Your job is to print, exactly, the lines in the data below from the line with "Leu33, in CDR1, packed" through the line with "## Design 11: Arg96His and Leu100Pro", both included, and to omit any picture.

** DATA follows **

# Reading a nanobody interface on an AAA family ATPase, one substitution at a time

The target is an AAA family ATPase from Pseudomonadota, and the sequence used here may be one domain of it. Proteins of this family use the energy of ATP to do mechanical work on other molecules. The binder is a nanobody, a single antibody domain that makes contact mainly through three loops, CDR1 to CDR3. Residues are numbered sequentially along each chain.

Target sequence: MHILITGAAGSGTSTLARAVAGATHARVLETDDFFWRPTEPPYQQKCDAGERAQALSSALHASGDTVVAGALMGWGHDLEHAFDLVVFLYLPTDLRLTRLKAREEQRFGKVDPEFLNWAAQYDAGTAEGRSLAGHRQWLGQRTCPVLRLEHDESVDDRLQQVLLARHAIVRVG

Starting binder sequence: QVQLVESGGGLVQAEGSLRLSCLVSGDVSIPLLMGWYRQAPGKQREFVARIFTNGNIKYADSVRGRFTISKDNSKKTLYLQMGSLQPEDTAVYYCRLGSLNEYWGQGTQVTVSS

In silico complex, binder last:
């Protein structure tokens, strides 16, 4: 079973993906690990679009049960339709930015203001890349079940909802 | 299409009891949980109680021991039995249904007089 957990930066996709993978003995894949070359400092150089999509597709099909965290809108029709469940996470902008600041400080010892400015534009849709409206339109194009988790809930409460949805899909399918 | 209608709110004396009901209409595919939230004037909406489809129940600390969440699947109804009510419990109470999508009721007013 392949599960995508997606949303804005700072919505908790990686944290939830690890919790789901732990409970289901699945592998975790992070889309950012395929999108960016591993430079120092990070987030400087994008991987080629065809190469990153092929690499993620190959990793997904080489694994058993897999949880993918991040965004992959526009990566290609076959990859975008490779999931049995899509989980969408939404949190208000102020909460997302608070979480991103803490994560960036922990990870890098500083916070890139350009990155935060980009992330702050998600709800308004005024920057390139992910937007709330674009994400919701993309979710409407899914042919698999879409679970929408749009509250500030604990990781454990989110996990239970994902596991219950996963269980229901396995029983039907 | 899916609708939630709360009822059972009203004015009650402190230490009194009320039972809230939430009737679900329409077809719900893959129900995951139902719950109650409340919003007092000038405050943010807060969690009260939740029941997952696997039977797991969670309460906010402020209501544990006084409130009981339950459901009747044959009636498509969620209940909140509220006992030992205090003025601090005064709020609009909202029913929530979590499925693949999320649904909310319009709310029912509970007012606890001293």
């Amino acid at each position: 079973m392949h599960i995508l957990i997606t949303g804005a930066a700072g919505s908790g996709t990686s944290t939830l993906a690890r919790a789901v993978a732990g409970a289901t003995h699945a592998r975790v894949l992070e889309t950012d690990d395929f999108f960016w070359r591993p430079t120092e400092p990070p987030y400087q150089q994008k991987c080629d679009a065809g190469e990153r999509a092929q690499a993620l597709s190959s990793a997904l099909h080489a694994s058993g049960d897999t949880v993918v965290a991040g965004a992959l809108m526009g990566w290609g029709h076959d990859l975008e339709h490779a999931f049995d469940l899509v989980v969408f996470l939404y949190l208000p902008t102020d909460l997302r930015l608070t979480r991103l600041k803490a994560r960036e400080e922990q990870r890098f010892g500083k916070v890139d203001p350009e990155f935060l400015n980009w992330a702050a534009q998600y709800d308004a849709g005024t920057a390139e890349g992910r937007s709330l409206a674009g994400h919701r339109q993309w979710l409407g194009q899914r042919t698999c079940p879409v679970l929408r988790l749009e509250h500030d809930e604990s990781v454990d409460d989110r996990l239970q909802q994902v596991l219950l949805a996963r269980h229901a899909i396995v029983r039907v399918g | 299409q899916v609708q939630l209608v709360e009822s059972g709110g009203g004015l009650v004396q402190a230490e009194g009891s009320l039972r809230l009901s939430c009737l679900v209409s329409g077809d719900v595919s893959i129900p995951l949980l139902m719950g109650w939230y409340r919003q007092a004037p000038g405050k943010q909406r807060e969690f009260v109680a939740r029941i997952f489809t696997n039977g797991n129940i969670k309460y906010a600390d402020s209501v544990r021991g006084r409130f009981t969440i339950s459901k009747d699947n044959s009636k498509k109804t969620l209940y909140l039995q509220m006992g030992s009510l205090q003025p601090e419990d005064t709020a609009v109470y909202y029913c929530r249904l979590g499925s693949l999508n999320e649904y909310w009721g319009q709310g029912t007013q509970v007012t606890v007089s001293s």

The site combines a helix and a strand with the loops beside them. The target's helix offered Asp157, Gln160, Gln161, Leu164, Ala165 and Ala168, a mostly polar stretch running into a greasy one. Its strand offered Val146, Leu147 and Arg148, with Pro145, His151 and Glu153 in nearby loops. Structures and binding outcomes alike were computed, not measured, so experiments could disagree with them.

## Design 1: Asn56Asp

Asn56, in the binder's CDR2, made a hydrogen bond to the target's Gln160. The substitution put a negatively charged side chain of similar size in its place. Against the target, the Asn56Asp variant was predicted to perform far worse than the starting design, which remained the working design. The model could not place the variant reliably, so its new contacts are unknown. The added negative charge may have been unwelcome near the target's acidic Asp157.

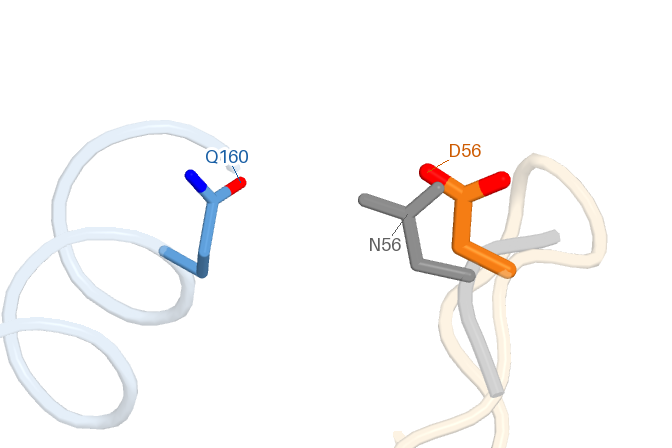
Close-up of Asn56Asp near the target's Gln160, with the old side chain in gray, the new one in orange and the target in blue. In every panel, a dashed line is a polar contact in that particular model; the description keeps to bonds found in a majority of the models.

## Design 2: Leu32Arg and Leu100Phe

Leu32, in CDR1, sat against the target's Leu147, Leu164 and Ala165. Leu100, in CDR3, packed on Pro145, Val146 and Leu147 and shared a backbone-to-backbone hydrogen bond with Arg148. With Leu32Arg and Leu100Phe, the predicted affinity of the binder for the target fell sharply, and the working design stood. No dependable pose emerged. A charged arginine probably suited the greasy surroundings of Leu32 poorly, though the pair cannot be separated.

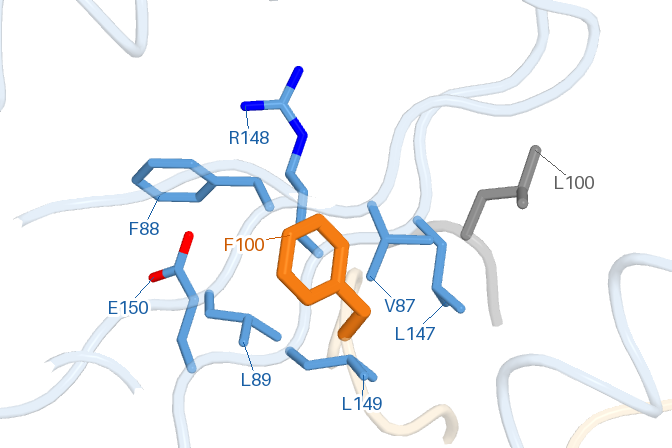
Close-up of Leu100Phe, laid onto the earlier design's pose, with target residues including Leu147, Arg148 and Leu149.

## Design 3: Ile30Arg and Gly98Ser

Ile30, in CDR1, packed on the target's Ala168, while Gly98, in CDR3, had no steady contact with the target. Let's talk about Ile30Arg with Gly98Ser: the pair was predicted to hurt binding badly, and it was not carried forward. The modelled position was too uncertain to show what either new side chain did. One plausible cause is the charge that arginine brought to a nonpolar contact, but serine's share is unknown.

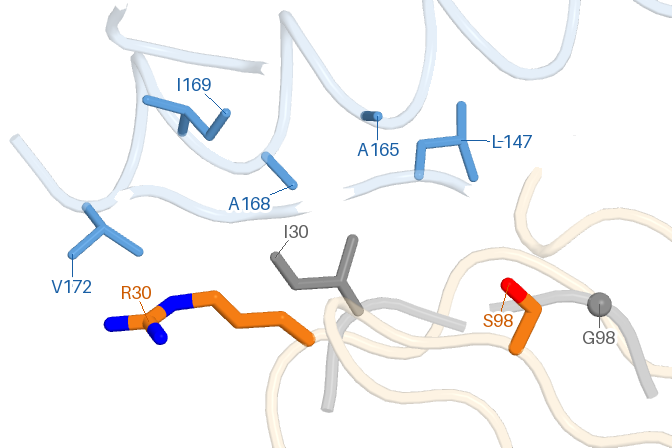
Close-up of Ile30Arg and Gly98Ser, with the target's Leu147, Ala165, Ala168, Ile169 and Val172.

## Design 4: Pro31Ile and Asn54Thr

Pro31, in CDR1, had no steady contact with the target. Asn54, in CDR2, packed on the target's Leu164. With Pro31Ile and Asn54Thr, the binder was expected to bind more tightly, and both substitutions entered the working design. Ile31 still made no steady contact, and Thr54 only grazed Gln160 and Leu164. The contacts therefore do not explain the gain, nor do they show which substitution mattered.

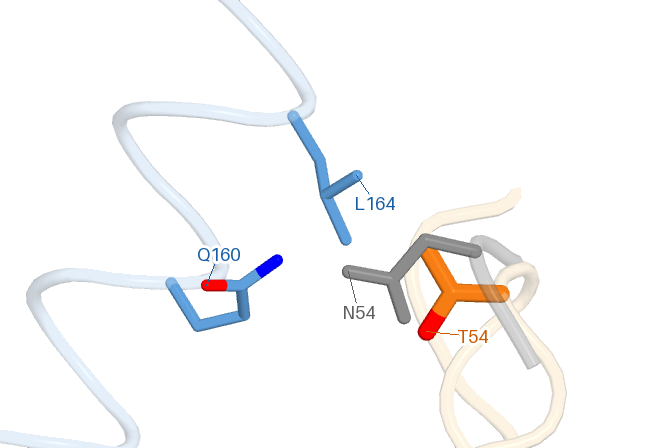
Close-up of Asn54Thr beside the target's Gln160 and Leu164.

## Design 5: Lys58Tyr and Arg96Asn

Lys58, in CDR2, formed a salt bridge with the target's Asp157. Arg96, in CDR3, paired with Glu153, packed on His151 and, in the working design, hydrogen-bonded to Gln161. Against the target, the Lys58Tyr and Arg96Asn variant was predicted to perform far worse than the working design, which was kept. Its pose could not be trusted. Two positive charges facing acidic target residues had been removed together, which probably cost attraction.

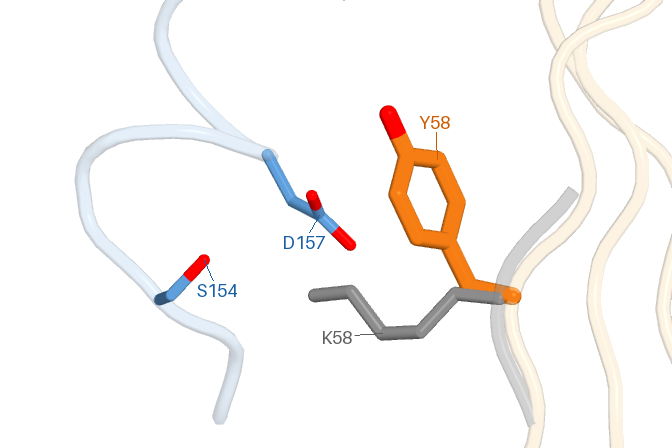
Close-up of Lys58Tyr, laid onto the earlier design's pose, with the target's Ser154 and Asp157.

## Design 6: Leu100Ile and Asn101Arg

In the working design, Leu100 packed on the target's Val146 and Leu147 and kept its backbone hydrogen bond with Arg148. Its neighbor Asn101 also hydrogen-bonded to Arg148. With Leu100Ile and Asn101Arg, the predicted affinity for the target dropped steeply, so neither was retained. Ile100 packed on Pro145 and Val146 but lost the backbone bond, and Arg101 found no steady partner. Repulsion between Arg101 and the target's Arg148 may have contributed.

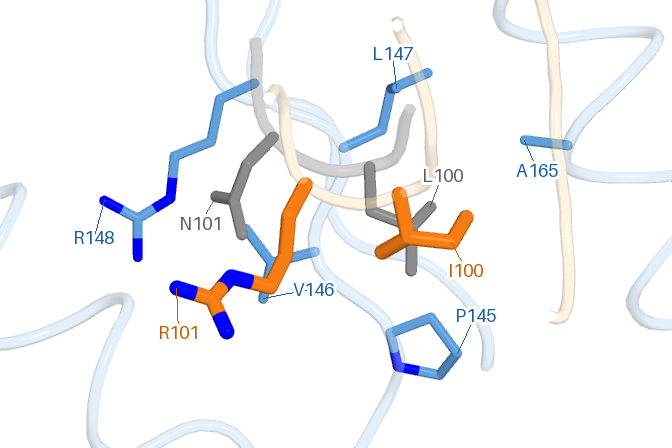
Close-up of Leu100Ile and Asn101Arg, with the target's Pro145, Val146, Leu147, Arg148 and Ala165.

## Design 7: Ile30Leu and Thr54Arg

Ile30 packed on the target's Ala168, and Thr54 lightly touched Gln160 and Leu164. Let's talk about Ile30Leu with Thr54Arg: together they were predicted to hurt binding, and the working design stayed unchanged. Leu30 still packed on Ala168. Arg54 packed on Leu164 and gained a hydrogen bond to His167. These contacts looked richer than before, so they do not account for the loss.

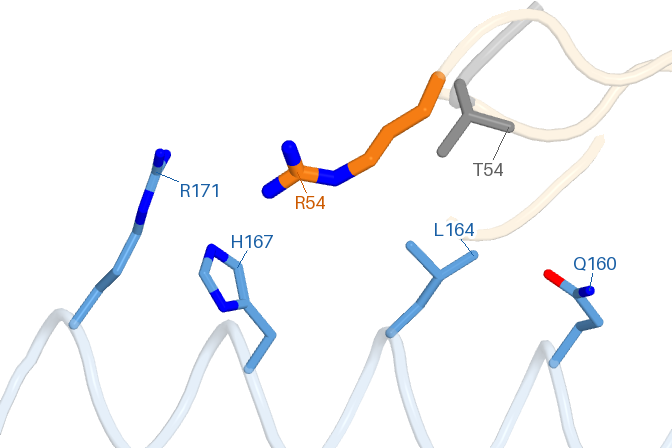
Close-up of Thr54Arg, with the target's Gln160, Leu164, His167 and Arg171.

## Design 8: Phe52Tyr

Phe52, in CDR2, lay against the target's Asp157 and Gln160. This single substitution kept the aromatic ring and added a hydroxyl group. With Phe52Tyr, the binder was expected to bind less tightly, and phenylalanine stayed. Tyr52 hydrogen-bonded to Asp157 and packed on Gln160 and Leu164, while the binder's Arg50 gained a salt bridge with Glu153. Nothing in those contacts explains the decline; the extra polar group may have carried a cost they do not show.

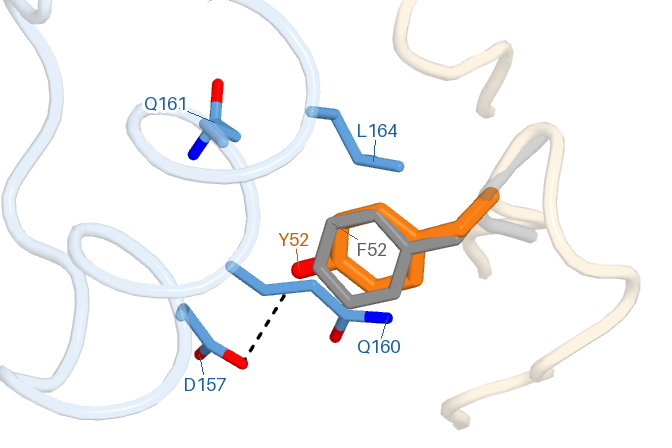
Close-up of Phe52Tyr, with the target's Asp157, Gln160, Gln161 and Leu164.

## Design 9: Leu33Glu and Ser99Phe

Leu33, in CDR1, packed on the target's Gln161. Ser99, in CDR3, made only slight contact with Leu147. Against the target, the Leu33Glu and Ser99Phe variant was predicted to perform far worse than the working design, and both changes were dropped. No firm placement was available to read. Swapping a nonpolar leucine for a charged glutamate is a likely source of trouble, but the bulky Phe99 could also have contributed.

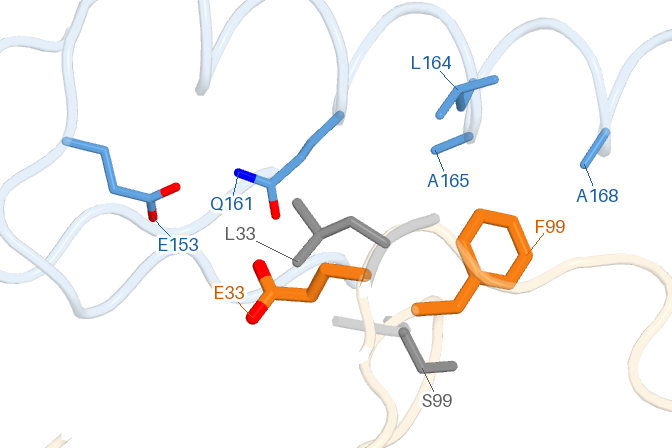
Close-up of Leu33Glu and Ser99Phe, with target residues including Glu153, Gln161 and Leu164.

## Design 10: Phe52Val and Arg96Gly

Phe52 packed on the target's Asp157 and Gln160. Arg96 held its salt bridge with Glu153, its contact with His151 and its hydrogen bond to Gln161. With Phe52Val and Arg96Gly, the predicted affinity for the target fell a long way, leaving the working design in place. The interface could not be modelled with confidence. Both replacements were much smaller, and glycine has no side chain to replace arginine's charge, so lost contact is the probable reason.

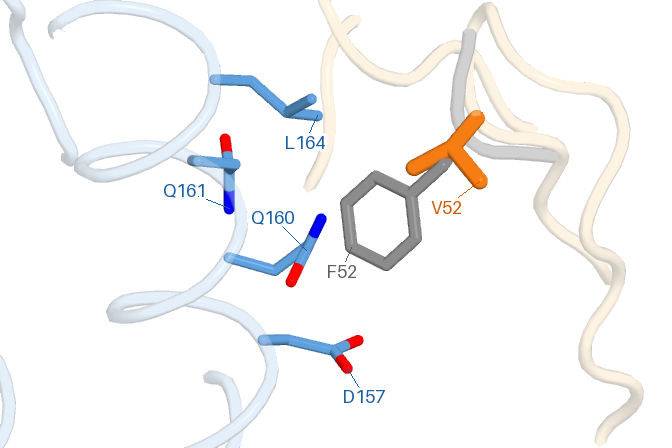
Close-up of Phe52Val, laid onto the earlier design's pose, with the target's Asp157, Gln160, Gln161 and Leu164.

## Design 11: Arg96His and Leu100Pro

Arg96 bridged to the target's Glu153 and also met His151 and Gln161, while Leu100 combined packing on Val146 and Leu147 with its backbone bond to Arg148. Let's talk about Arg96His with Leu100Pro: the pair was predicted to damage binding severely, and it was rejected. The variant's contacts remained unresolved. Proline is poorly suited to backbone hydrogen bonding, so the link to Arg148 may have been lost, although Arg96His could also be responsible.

** End of DATA **

ANSWER SECTION »
Leu33, in CDR1, packed on the target's Gln161. Ser99, in CDR3, made only slight contact with Leu147. Against the target, the Leu33Glu and Ser99Phe variant was predicted to perform far worse than the working design, and both changes were dropped. No firm placement was available to read. Swapping a nonpolar leucine for a charged glutamate is a likely source of trouble, but the bulky Phe99 could also have contributed.

Close-up of Leu33Glu and Ser99Phe, with target residues including Glu153, Gln161 and Leu164.

## Design 10: Phe52Val and Arg96Gly

Phe52 packed on the target's Asp157 and Gln160. Arg96 held its salt bridge with Glu153, its contact with His151 and its hydrogen bond to Gln161. With Phe52Val and Arg96Gly, the predicted affinity for the target fell a long way, leaving the working design in place. The interface could not be modelled with confidence. Both replacements were much smaller, and glycine has no side chain to replace arginine's charge, so lost contact is the probable reason.

Close-up of Phe52Val, laid onto the earlier design's pose, with the target's Asp157, Gln160, Gln161 and Leu164.

## Design 11: Arg96His and Leu100Pro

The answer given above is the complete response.